再定睛一看,居然是陈华。
“你怎么蹲在这里?快起来。”廖秋雁伸手一拉没有拉动。
陈华脸上的表情十分古怪:“廖姑娘,我腿麻了,站不起来。”
没办法,廖秋雁只好半扶半托着陈华进了自己的房间坐下。
不等廖秋雁询问,陈华便激动的把自己袖子往上一捋,对廖秋雁激动的说道:“廖姑娘,真的变淡了!这药真的有效!”
“真的吗?太好了!”廖秋雁也很高兴,她还担心自己和江藤研究出的药方不对症,让陈华白高兴一场。
“真的,我昨天还以为是烛光照的,今天起来一看,果然是比从前淡了!”陈华眼下带着青黑,显然一夜没睡,直接熬到了天亮,一确定有效就到廖秋雁门口等着了。
廖秋雁见她言之凿凿,低头一看,只觉得还是青青紫紫胎记一般的颜色,没看出有哪里变淡了。

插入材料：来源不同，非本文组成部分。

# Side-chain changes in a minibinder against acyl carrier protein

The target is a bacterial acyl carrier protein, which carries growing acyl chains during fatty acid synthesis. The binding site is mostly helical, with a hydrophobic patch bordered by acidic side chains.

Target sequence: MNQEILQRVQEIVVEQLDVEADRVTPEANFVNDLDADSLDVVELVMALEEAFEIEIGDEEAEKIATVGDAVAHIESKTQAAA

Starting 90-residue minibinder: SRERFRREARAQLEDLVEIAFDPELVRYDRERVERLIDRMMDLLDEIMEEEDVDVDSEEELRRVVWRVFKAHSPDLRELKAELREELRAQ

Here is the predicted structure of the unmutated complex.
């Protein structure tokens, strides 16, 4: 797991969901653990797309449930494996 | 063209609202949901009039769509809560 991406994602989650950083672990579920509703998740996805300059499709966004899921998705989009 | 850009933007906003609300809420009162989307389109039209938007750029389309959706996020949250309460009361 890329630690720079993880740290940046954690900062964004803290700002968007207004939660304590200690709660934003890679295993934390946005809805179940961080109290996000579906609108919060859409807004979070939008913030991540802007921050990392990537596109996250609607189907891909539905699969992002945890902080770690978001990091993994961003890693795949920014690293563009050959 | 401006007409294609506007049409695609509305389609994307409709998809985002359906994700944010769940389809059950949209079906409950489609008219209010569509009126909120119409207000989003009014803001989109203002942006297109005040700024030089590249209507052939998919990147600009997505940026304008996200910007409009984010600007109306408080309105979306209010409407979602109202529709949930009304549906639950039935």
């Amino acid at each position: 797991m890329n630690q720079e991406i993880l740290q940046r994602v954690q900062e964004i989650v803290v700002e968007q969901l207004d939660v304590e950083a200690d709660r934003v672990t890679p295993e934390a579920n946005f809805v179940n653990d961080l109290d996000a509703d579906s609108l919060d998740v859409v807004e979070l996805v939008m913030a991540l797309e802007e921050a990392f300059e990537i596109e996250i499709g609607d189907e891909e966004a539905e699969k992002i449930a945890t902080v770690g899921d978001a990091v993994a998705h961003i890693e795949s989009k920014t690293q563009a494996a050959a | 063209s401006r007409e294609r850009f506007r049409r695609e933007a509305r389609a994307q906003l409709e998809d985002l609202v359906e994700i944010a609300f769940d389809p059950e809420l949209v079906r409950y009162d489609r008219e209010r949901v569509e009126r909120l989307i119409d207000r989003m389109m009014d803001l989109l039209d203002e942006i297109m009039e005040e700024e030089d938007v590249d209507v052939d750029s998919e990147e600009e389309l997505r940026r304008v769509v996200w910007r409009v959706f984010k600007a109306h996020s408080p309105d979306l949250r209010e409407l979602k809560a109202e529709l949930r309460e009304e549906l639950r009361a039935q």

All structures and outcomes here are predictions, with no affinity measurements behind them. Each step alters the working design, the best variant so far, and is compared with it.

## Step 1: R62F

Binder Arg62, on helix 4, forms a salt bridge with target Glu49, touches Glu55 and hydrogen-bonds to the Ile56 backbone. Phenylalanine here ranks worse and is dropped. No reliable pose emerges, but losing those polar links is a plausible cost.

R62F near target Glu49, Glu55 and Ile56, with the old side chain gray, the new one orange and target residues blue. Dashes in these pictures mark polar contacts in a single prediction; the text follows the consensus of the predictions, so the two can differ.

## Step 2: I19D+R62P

她小心的用余光看了陈华一眼,她还在兴奋着,脸上哪怕有大片青紫色挡着,也能看出她掩饰不住的激动之情。
这种情况下,谁能忍心给她泼凉水?
但即便如此,该对比还是要对比,廖秋雁伸手拉住陈华的胳膊,把她手上的大块“胎记”和脸上的那些做了个对比,似乎确实相比之下颜色要淡一些。
陈华屏气凝神,生怕打扰了廖秋雁。
在这么殷切期盼的目光之下,廖秋雁实在也说不出别的,有些含糊的说道:“那你就在胳膊上再用几天,等胳膊上的颜色全部褪了,再在脸上用。”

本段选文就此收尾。